A Computational Analysis of Abnormal Belief Updating Processes and Their Association With Psychotic Experiences and Childhood Trauma in a UK Birth Cohort.

Biol Psychiatry Cogn Neurosci Neuroimaging

Centre for Academic Mental Health, Population Health Sciences, Bristol Medical School, University of Bristol, Bristol, United Kingdom; Medical Research Council Centre for Neuropsychiatric Genetics and Genomics, Division of Psychological Medicine and Clinical Neurosciences, School of Medicine, Cardiff University, Cardiff, United Kingdom.

Published: July 2022

Background: Psychotic experiences emerge from abnormalities in perception and belief formation and occur more commonly in those experiencing childhood trauma. However, which precise aspects of belief formation are atypical in psychosis is not well understood. We used a computational modeling approach to characterize belief updating in young adults in the general population, examine their relationship with psychotic outcomes and trauma, and determine the extent to which they mediate the trauma-psychosis relationship.

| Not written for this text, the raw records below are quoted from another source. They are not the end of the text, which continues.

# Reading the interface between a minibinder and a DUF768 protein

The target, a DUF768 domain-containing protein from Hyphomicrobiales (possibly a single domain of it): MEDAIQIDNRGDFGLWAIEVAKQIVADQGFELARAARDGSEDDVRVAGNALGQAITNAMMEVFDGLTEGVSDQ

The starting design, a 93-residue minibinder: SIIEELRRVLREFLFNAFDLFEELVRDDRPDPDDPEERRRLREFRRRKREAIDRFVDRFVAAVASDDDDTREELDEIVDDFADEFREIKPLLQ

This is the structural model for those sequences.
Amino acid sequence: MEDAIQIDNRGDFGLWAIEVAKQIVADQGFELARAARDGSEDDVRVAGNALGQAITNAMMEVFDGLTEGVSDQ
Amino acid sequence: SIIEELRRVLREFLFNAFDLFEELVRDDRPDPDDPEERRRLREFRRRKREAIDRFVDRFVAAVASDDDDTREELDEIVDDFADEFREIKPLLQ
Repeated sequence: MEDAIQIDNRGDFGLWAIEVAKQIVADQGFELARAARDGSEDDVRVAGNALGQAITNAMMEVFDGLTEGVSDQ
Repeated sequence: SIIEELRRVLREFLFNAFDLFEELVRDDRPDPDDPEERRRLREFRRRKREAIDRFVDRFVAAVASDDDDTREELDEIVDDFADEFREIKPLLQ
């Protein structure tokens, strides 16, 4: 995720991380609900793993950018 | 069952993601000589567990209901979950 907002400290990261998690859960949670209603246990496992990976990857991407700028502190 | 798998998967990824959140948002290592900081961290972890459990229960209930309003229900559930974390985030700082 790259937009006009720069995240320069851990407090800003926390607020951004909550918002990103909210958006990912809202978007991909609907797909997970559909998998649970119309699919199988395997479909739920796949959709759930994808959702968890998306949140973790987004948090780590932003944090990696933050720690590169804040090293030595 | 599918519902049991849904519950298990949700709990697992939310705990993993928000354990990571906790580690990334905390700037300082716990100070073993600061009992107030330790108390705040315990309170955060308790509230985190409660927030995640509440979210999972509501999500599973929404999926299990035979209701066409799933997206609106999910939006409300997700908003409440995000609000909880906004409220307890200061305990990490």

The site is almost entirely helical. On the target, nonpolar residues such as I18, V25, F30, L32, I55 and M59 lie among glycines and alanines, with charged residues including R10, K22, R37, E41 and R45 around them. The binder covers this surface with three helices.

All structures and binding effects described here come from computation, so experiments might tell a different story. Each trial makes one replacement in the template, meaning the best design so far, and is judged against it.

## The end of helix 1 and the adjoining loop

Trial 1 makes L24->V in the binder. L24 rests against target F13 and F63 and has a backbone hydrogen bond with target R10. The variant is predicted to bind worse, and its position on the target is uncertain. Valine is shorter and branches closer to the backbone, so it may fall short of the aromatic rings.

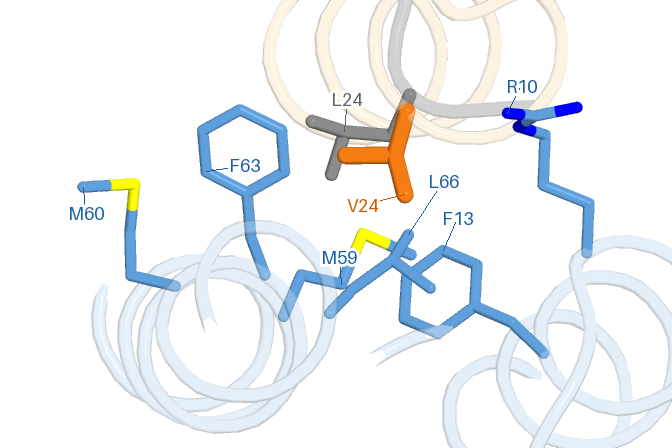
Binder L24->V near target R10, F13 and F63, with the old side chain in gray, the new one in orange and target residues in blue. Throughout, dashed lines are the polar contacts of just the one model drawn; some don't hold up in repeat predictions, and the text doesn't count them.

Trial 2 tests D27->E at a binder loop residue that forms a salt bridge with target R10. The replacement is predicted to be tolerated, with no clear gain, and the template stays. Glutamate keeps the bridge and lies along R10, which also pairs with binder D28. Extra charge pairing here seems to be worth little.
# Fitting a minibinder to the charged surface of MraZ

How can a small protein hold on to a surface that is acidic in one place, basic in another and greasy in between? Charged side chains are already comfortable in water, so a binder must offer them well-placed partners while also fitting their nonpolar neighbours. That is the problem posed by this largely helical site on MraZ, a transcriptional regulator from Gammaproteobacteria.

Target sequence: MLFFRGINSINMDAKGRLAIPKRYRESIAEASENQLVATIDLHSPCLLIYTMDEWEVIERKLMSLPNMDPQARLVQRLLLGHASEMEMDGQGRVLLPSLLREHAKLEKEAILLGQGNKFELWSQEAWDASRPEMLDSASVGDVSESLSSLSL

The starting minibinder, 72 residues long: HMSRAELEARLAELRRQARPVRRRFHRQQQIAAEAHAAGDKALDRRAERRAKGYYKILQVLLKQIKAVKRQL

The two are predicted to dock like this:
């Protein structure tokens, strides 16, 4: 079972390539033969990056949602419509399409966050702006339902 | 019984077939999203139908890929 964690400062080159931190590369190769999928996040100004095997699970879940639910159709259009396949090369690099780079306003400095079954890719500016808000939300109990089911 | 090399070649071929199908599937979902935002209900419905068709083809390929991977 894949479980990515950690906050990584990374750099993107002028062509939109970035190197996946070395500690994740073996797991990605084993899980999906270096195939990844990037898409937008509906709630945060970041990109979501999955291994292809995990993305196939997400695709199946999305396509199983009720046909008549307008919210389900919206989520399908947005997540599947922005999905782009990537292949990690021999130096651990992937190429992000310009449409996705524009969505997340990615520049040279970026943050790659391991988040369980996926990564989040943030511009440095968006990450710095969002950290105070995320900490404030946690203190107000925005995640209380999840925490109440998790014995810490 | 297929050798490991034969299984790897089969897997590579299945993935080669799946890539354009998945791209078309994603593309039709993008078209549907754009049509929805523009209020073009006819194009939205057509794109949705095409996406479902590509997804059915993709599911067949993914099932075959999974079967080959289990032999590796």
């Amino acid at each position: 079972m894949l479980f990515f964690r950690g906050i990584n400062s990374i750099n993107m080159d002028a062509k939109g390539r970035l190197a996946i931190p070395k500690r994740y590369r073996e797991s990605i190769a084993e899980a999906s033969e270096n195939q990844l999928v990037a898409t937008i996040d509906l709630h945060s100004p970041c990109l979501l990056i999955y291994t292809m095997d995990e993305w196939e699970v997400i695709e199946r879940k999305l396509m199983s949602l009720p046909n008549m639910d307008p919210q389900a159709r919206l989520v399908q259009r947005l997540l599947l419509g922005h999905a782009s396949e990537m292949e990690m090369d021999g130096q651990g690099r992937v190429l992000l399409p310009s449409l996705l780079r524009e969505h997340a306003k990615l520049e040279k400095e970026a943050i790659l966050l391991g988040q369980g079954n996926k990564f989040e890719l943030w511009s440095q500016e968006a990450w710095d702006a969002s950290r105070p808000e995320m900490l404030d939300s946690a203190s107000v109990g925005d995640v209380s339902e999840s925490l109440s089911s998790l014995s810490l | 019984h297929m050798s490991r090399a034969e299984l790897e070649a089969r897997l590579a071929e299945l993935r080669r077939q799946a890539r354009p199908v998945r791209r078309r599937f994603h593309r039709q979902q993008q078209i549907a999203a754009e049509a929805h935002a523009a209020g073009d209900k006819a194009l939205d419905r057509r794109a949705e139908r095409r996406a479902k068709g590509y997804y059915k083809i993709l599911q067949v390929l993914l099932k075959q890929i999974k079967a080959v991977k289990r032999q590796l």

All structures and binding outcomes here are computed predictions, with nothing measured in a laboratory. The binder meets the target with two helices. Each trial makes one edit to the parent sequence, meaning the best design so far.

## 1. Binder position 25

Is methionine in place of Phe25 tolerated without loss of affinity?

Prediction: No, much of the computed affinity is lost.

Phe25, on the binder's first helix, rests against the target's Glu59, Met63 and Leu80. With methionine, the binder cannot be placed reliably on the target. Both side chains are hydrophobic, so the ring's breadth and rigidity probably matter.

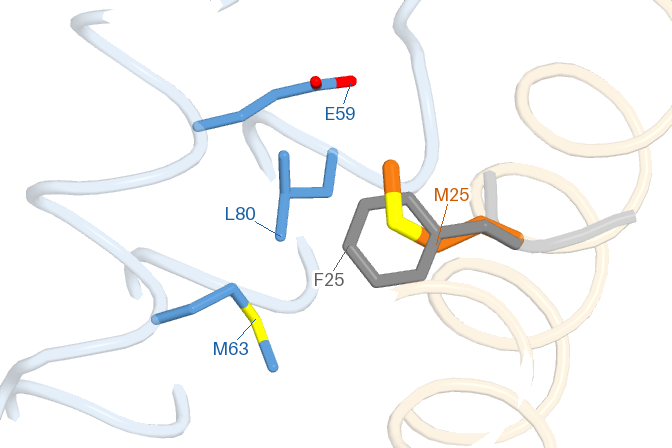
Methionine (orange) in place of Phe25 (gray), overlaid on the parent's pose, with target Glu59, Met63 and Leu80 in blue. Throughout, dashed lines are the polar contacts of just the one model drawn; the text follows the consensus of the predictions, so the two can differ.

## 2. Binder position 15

Methods: We used data from 3360 individuals from the Avon Longitudinal Study of Parents and Children birth cohort who completed assessments for psychotic outcomes, depression, anxiety, and two belief updating tasks at age 24 and had data available on traumatic events assessed from birth to late adolescence. Unadjusted and adjusted regression and counterfactual mediation methods were used for the analyses.

Results: Basic behavioral measures of belief updating (draws-to-decision and disconfirmatory updating) were not associated with psychotic experiences. However, computational modeling revealed an association between increased decision noise with both psychotic experiences and trauma exposure, although <3% of the trauma-psychotic experience association was mediated by decision noise. Belief updating measures were also associated with intelligence and sociodemographic characteristics, confounding most of the associations with psychotic experiences. There was little evidence that belief updating parameters were differentially associated with delusions compared with hallucinations or that they were differentially associated with psychotic outcomes compared with depression or anxiety.

Conclusions: These findings challenge the hypothesis that atypical belief updating mechanisms (as indexed by the computational models and behavioral measures we used) underlie the development of psychotic phenomena.